Stored dataset items
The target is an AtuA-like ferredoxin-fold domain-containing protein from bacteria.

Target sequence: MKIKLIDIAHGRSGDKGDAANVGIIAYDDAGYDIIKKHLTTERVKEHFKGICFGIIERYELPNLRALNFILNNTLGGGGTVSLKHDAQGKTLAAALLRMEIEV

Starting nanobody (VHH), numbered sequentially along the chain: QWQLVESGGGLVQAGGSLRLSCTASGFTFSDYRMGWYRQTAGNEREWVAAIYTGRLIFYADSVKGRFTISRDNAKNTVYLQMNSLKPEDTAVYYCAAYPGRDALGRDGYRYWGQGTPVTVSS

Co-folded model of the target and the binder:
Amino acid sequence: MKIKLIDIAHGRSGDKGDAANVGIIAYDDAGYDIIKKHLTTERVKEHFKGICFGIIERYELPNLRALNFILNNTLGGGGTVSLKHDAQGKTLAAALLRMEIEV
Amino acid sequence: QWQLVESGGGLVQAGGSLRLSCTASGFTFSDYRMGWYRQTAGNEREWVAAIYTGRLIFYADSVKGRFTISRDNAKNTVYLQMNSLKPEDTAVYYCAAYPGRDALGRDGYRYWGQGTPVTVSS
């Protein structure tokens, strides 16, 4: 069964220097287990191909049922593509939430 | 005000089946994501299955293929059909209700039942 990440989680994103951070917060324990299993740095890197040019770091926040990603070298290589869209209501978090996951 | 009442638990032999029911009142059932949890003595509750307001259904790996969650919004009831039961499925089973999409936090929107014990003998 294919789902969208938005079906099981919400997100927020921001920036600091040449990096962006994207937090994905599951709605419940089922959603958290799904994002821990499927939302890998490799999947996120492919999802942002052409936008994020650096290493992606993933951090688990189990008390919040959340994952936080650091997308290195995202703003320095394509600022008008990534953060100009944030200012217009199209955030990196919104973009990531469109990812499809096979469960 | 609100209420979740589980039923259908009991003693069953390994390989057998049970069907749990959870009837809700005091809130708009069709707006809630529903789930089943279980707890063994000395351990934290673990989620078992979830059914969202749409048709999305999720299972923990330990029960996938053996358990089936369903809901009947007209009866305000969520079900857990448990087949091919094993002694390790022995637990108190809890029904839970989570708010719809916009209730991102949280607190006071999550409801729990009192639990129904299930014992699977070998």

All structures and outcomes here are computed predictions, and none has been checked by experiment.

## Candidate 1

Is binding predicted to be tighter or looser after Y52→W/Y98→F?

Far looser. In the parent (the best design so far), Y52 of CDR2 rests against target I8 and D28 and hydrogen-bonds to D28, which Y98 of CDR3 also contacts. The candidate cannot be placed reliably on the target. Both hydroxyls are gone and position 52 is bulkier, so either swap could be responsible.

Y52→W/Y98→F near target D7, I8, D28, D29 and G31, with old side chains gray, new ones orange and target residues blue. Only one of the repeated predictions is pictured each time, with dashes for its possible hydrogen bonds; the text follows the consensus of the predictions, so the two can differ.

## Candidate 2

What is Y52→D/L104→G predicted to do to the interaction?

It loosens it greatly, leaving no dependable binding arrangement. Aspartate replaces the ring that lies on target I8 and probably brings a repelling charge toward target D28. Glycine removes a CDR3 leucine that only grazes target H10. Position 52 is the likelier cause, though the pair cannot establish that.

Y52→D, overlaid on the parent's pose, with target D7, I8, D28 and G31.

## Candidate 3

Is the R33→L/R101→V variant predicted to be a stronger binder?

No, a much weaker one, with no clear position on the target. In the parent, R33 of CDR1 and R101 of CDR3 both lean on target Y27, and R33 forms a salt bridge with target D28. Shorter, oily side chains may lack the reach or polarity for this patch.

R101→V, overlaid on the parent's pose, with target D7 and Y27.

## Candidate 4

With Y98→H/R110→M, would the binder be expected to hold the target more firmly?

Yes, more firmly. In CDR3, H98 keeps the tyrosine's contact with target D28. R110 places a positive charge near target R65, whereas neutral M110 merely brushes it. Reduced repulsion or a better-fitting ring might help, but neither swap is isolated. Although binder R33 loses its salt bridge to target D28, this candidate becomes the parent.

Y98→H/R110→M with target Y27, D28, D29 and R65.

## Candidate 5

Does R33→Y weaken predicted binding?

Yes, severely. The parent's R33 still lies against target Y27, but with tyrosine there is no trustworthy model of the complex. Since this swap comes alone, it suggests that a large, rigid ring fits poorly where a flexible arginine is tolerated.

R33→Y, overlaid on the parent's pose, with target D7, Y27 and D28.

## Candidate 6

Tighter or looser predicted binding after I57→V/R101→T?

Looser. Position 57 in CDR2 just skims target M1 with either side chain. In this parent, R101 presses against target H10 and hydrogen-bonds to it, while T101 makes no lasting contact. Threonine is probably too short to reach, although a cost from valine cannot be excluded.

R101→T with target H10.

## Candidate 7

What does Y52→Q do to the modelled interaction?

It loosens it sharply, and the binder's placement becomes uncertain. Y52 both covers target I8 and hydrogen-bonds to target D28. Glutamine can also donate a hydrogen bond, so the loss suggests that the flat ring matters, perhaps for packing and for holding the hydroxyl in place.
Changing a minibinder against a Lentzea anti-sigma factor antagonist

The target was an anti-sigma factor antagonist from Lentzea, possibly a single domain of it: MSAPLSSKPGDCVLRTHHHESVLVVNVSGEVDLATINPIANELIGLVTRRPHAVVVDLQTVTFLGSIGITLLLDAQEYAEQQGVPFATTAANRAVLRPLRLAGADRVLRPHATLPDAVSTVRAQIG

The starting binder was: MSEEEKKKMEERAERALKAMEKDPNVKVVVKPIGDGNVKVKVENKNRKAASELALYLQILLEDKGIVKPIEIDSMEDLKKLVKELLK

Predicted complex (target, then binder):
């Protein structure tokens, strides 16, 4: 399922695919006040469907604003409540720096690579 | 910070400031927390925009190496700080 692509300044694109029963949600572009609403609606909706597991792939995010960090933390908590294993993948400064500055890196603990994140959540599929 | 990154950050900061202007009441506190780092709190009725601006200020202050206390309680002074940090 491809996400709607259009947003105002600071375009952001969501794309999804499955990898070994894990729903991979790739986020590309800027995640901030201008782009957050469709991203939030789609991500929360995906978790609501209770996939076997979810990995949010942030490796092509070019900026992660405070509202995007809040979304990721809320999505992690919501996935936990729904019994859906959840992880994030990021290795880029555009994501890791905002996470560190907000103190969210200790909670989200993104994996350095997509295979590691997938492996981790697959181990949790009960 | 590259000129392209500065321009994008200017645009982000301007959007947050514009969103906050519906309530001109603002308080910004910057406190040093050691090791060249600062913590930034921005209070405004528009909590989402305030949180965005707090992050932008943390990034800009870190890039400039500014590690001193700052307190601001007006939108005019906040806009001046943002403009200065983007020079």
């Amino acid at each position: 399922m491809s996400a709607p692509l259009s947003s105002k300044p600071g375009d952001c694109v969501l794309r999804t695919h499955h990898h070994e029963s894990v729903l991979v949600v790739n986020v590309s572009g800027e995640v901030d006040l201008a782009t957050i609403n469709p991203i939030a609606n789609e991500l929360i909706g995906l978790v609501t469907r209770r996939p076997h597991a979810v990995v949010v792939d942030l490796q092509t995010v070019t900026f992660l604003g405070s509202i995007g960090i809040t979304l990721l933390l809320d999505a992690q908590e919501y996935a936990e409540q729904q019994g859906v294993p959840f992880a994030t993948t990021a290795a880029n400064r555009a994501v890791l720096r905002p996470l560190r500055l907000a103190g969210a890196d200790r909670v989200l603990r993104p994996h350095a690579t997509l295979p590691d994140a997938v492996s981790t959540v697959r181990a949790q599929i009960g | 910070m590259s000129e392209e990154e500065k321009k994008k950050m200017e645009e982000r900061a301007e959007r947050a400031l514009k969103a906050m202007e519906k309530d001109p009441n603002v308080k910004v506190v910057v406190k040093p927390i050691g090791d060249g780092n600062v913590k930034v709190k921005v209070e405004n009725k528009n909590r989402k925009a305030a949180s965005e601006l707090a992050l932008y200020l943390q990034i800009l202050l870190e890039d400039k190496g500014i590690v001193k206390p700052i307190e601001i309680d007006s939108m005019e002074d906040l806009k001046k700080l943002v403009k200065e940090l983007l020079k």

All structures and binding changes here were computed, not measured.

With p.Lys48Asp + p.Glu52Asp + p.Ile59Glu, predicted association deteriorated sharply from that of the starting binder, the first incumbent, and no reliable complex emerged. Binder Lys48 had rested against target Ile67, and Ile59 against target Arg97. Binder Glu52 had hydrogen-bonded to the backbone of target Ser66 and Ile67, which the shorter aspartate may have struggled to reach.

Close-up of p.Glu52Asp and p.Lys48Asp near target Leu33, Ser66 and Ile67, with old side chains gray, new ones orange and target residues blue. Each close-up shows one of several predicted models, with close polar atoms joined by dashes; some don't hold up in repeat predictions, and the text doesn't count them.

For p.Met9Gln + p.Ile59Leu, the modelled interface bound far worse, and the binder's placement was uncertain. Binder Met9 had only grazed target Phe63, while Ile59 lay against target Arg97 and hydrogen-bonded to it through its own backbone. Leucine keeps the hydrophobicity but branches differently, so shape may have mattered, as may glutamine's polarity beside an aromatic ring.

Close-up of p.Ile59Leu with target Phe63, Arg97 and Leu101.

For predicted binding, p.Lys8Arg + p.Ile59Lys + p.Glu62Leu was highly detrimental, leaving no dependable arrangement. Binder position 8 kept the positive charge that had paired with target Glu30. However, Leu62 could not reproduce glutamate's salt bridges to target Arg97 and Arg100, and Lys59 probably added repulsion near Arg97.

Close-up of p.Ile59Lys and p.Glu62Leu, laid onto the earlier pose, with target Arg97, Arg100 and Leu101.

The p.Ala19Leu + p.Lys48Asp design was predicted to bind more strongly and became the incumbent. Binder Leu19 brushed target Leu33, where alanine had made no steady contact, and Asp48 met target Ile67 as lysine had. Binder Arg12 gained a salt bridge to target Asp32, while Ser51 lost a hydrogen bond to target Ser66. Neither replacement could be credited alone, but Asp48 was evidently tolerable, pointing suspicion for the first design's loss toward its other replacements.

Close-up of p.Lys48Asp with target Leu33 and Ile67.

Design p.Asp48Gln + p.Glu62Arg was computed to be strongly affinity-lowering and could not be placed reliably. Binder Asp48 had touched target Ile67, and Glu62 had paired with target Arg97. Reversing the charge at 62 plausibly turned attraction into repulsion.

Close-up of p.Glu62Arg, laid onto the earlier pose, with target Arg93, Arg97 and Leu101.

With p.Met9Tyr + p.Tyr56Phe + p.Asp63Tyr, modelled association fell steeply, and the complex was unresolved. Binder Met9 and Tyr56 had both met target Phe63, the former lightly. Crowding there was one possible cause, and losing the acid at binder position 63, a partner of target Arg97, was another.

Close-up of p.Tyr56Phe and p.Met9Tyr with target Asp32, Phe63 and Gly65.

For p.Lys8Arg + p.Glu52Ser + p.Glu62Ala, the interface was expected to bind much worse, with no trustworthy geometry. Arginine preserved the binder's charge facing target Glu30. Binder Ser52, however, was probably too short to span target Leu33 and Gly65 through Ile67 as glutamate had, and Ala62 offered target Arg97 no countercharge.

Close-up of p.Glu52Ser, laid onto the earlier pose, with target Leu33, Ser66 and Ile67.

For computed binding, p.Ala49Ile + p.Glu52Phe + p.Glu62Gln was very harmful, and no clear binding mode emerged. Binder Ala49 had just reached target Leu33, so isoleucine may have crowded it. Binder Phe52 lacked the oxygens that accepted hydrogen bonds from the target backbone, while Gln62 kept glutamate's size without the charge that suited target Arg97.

* **Problem to solve**
Looking at the data above, write out exactly the lines that start at the one containing "## Candidate 2" and end at the one containing "Is the R33→L/R101→V"; include both and nothing beyond.

* **Result for this exercise**
## Candidate 2

What is Y52→D/L104→G predicted to do to the interaction?

It loosens it greatly, leaving no dependable binding arrangement. Aspartate replaces the ring that lies on target I8 and probably brings a repelling charge toward target D28. Glycine removes a CDR3 leucine that only grazes target H10. Position 52 is the likelier cause, though the pair cannot establish that.

Y52→D, overlaid on the parent's pose, with target D7, I8, D28 and G31.

## Candidate 3

Is the R33→L/R101→V variant predicted to be a stronger binder?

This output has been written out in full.